(Data records)
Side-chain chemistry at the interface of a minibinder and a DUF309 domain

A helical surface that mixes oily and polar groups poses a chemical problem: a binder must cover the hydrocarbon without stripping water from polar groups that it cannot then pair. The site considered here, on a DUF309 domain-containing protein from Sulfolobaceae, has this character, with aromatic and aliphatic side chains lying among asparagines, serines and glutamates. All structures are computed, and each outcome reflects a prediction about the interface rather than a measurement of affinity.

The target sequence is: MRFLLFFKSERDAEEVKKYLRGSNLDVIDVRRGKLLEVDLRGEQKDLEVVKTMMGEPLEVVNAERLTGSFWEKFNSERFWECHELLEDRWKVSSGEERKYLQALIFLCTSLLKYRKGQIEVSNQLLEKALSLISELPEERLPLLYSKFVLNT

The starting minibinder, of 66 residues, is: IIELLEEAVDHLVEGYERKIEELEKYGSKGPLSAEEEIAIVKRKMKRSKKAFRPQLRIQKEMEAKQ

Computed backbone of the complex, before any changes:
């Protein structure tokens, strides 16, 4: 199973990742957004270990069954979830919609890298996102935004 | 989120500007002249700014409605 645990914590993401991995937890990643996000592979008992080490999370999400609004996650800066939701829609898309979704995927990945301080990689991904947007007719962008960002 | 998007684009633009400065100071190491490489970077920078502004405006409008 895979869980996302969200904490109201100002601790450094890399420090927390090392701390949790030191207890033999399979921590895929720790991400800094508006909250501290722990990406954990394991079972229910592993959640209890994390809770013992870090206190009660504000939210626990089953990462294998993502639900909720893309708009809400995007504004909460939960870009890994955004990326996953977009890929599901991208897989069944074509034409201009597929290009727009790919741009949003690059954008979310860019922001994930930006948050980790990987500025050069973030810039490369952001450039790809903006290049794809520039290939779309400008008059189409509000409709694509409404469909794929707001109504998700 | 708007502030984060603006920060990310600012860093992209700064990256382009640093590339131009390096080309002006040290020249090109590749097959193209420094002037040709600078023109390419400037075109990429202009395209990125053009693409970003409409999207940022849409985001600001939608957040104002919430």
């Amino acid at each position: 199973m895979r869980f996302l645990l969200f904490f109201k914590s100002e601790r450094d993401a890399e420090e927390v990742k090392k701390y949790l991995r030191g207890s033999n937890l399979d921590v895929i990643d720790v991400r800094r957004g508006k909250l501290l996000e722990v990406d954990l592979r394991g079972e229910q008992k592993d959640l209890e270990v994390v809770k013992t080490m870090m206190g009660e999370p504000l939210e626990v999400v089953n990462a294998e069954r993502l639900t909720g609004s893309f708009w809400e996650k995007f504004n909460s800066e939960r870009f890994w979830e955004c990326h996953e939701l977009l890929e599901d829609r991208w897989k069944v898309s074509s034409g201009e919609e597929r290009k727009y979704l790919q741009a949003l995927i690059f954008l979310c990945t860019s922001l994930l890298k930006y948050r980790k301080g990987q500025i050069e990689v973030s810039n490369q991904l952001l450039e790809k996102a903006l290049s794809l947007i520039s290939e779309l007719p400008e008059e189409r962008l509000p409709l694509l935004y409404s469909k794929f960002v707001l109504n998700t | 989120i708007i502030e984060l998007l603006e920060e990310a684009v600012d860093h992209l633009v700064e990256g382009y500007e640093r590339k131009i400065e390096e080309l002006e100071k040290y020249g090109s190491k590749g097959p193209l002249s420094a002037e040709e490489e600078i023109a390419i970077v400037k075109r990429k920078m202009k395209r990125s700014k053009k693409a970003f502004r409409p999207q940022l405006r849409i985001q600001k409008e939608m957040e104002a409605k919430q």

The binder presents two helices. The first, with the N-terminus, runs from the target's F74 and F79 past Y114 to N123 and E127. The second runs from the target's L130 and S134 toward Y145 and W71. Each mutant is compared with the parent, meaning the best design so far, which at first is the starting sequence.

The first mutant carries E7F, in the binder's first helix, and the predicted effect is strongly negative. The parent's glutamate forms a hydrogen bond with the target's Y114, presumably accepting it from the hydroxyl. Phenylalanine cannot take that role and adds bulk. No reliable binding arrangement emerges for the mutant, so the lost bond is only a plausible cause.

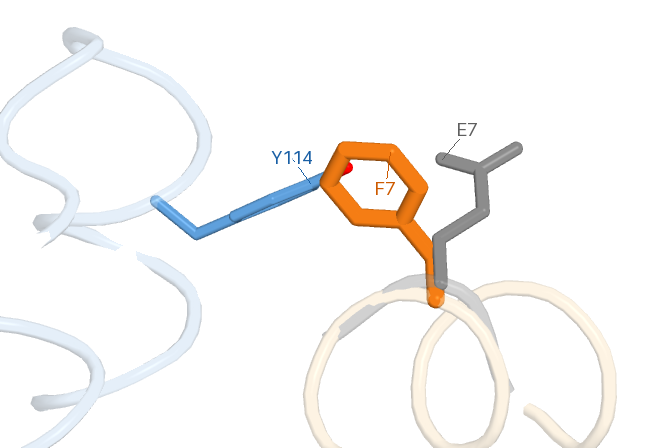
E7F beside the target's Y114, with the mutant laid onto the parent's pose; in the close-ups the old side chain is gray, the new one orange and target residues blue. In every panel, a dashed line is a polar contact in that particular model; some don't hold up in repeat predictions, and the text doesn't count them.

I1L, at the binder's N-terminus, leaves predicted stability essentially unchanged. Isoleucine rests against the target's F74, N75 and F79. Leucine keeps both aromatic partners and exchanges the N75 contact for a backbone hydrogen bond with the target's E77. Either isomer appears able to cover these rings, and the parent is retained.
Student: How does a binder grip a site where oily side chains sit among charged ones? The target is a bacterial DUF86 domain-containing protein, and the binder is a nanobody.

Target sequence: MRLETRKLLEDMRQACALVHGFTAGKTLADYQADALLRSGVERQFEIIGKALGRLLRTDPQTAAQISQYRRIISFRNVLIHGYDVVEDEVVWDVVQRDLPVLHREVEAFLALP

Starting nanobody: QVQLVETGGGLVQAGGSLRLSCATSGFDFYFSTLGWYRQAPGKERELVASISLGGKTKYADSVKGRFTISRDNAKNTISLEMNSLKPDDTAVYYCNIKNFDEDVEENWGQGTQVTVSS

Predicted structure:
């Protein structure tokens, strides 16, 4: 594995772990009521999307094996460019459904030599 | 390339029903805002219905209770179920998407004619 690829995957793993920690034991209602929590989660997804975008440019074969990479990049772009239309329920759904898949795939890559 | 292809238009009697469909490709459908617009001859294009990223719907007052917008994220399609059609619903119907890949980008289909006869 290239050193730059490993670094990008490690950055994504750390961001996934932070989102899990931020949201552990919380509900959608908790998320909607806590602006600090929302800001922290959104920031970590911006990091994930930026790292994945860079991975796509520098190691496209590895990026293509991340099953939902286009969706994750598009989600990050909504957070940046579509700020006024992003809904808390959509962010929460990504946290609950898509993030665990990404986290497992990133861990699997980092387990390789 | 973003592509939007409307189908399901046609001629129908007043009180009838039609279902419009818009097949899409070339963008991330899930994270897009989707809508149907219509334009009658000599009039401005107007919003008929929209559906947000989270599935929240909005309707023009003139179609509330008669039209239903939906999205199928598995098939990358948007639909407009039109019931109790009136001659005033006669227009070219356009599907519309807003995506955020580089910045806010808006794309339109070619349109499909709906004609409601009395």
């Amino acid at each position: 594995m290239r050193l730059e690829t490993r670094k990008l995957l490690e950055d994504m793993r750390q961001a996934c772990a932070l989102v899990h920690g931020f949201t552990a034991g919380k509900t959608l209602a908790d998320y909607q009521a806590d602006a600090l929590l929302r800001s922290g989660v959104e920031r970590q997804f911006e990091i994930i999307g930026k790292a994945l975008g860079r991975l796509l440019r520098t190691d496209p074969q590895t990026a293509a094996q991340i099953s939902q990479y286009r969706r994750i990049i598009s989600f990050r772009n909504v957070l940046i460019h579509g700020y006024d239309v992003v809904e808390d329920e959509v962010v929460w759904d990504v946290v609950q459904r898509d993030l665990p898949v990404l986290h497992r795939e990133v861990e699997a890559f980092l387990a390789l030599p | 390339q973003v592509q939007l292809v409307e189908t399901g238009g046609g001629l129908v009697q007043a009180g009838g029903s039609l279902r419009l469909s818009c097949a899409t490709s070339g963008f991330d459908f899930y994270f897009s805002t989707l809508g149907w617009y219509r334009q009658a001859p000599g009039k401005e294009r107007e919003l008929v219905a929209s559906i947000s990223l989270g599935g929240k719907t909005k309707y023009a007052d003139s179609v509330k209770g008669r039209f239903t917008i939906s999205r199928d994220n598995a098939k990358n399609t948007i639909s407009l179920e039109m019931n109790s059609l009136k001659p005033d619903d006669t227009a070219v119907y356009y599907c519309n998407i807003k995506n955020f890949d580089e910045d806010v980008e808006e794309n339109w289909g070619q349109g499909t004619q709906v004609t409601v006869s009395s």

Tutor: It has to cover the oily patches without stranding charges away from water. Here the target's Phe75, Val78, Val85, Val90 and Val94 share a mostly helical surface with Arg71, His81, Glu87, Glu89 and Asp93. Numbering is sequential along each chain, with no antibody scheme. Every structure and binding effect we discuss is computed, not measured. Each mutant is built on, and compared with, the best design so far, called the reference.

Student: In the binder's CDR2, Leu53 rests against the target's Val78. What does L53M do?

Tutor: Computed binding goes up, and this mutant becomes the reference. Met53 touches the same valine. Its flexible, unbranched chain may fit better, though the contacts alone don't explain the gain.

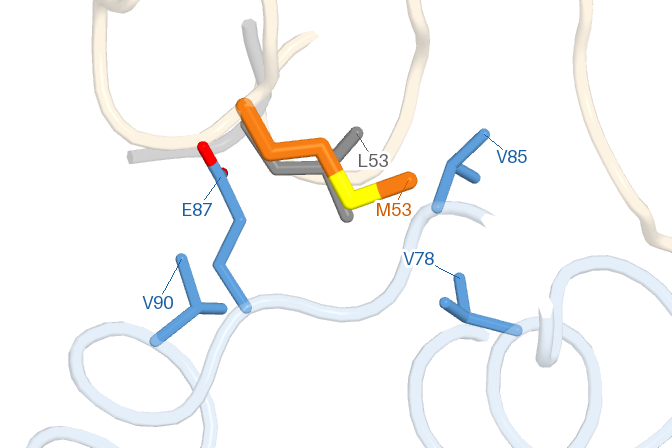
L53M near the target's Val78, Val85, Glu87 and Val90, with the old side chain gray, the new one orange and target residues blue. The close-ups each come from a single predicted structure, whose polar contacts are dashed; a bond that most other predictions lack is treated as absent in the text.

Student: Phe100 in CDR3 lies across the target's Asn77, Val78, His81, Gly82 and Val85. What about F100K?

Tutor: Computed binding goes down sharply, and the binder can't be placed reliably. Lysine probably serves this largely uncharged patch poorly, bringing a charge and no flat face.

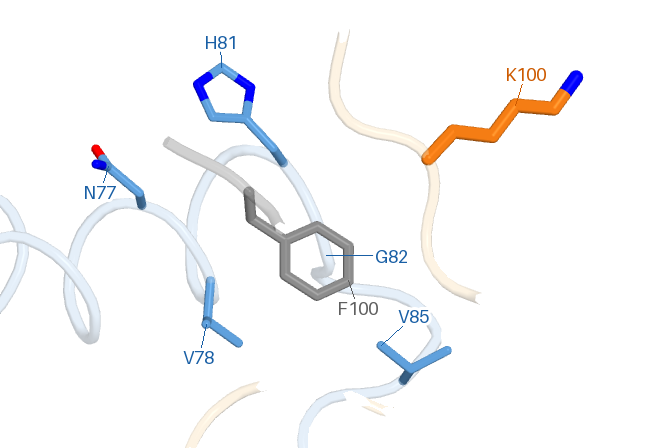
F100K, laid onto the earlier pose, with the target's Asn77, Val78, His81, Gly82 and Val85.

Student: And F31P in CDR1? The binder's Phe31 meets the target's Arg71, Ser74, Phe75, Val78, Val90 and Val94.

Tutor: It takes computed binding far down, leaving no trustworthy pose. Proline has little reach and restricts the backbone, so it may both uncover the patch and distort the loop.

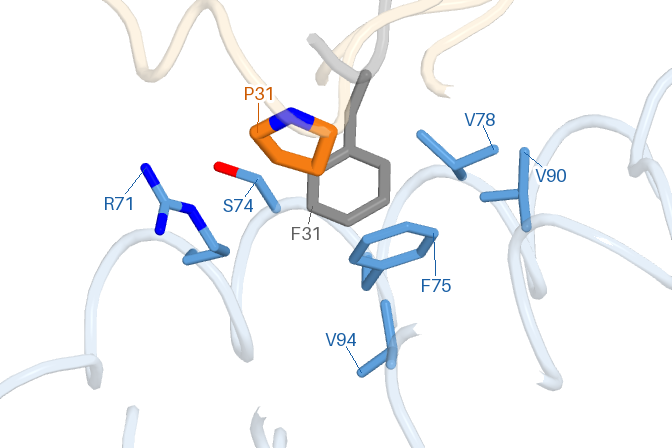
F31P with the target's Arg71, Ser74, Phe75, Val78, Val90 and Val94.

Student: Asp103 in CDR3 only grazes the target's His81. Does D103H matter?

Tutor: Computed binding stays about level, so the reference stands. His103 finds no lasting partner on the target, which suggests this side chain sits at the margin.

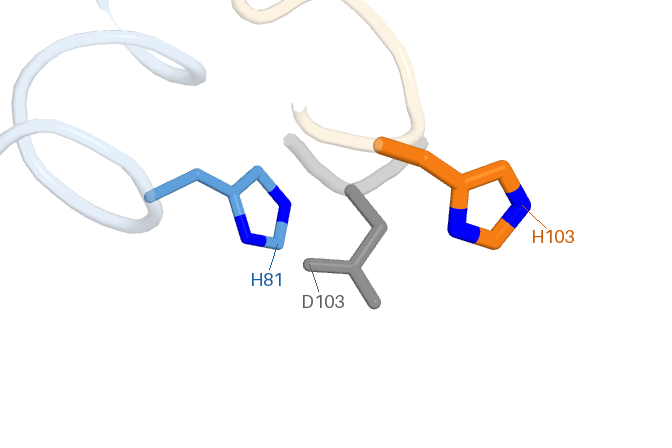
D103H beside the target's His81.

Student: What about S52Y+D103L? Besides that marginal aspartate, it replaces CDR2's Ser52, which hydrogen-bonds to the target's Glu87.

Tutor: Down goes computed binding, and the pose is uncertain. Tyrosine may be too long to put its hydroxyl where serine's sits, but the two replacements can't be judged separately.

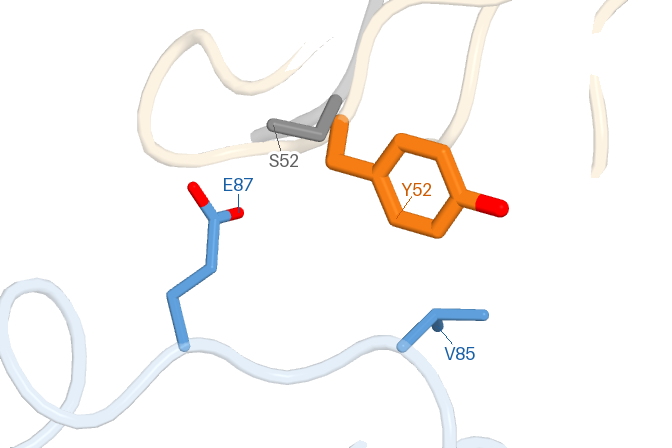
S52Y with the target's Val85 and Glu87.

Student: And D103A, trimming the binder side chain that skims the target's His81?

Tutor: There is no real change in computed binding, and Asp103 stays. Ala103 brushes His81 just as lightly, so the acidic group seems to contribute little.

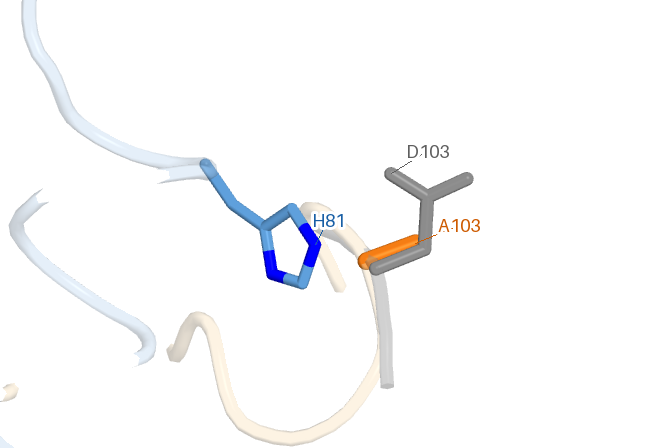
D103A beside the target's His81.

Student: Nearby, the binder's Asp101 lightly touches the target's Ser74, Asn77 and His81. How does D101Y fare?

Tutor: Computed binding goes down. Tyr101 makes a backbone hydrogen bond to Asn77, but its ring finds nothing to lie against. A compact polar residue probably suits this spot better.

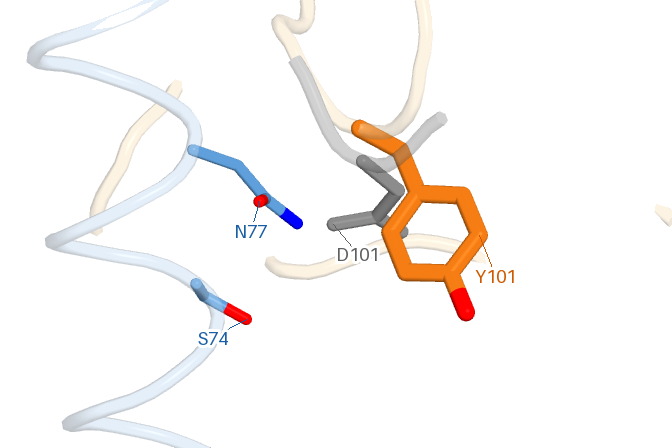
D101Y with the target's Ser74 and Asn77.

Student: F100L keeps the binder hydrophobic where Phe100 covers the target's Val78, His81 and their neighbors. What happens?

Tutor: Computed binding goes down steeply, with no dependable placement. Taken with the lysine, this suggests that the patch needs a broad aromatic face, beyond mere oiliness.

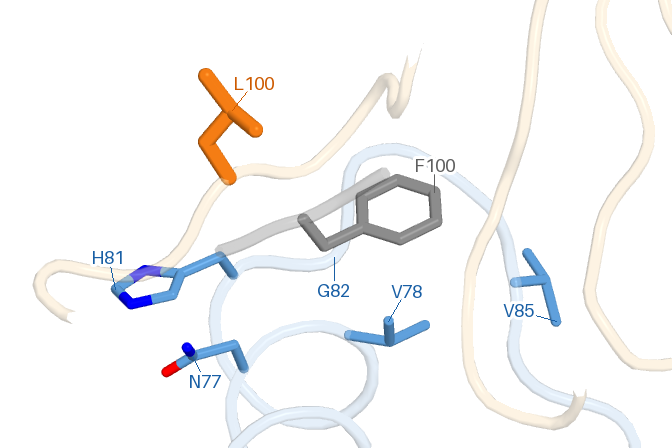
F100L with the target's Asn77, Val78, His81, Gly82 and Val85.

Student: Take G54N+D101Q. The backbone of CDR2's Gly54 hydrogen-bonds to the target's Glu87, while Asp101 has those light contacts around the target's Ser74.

*Brief*
Copy nothing but the lines above from the one with "Student: And F31P" to the one with "Student: Asp103 in", inclusive, word for word. Leave every picture out.

*Task output*
Student: And F31P in CDR1? The binder's Phe31 meets the target's Arg71, Ser74, Phe75, Val78, Val90 and Val94.

Tutor: It takes computed binding far down, leaving no trustworthy pose. Proline has little reach and restricts the backbone, so it may both uncover the patch and distort the loop.

F31P with the target's Arg71, Ser74, Phe75, Val78, Val90 and Val94.

Student: Asp103 in CDR3 only grazes the target's His81. Does D103H matter?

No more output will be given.